Godfrey Nti, FPI CEO, added: “Professional members of the FPI are bound by a strict code of ethics and professional responsibility which provides clear standards of conduct regarding investments products, whether regulated by the FSB or not, and our members are strictly obliged to adhere to the code in its entirety.


“It is FPI’s view that more can, and should, be done from a legislative and regulatory standpoint to better protect investors and also to ensure that a vital trust relationship flourishes between financial advisors and the South African investor public. We are developing practical solutions in this regard and will continue advocating for their implementation by the relevant stakeholders.”

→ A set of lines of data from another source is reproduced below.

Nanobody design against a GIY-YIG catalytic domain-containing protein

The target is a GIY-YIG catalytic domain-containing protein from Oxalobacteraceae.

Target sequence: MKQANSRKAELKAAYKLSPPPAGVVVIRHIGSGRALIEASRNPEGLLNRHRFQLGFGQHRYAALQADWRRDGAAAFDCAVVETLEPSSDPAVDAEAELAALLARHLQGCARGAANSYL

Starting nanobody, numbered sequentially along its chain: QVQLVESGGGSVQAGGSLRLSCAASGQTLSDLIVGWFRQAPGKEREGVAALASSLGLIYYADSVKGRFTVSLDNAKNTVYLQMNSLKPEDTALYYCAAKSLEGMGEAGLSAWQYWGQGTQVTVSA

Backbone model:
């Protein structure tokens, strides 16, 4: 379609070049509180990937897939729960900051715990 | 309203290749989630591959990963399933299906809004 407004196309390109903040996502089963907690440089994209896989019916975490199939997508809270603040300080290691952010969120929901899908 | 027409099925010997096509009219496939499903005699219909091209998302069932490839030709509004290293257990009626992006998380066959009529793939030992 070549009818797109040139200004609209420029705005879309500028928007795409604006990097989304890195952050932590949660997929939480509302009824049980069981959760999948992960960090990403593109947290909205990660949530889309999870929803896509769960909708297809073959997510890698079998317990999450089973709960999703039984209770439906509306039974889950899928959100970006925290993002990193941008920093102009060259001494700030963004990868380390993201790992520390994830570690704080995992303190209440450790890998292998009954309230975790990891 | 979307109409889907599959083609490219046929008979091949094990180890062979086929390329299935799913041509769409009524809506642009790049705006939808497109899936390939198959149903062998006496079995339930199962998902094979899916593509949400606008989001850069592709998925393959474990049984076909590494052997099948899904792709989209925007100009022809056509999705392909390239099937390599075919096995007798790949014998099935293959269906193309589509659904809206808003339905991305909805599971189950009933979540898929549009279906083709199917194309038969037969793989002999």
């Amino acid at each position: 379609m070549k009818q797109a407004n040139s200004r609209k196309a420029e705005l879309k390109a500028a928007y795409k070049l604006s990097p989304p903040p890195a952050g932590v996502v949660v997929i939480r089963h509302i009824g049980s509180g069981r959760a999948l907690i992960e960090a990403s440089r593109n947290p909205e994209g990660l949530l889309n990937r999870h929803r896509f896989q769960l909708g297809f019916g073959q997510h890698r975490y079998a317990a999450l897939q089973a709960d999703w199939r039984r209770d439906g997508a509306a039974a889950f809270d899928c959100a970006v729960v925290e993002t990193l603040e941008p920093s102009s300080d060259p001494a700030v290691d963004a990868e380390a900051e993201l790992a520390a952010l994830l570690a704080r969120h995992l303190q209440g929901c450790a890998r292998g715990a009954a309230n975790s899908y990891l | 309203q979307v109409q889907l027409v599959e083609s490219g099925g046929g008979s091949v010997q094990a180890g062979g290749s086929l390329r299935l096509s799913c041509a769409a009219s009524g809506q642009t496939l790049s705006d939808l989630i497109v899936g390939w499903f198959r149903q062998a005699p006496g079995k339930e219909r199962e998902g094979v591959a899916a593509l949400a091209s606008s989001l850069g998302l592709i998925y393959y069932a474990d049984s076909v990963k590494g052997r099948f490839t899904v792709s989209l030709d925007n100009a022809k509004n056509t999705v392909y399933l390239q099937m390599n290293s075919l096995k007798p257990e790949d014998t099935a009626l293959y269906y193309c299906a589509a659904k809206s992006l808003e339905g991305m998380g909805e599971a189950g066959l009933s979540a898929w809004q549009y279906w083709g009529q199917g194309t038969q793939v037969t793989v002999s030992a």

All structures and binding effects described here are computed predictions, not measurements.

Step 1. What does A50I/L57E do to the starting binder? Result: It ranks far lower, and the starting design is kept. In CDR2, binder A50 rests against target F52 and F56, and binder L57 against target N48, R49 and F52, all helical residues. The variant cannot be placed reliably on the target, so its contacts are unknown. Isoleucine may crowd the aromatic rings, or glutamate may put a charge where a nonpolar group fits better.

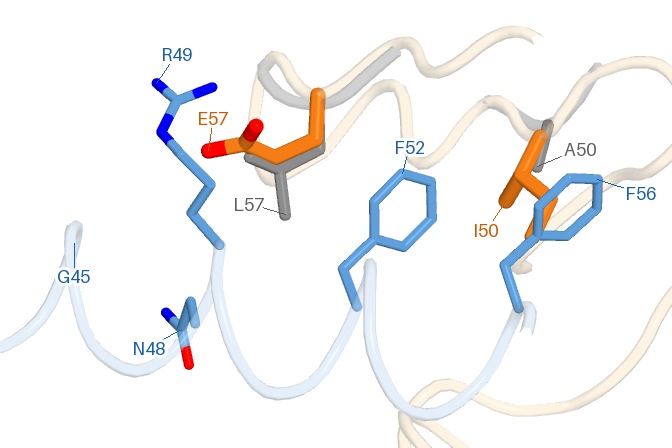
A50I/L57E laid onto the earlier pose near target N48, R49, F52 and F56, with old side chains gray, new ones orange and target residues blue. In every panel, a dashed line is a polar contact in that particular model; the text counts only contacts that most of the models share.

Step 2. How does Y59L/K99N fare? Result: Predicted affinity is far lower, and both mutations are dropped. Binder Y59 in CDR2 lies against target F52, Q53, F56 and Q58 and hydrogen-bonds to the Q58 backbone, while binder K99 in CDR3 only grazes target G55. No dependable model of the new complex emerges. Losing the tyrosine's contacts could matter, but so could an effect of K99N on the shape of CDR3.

The FPI’s investigation comes after other industry bodies said they would investigate the fund last year or appeal for members of the public who’d invested in the scheme directly or through advisors to step forward. The FAIS Ombud said investors can lay complaints against advisors by contacting them, while the Financial Services Board confirmed to Justmoney last year that it would also investigate all affected advisors. According to reports, the RVAF Trust was also being investigated by The Directorate for Priority Crime Investigation (Hawks).


The FPI said professional members and the general public with information that could aid in this investigation should contact Advocate Jacqui Grové, FPI legal and compliance manager on Tel: 011 470 6021 or email: jacqui@fpimail.co.za.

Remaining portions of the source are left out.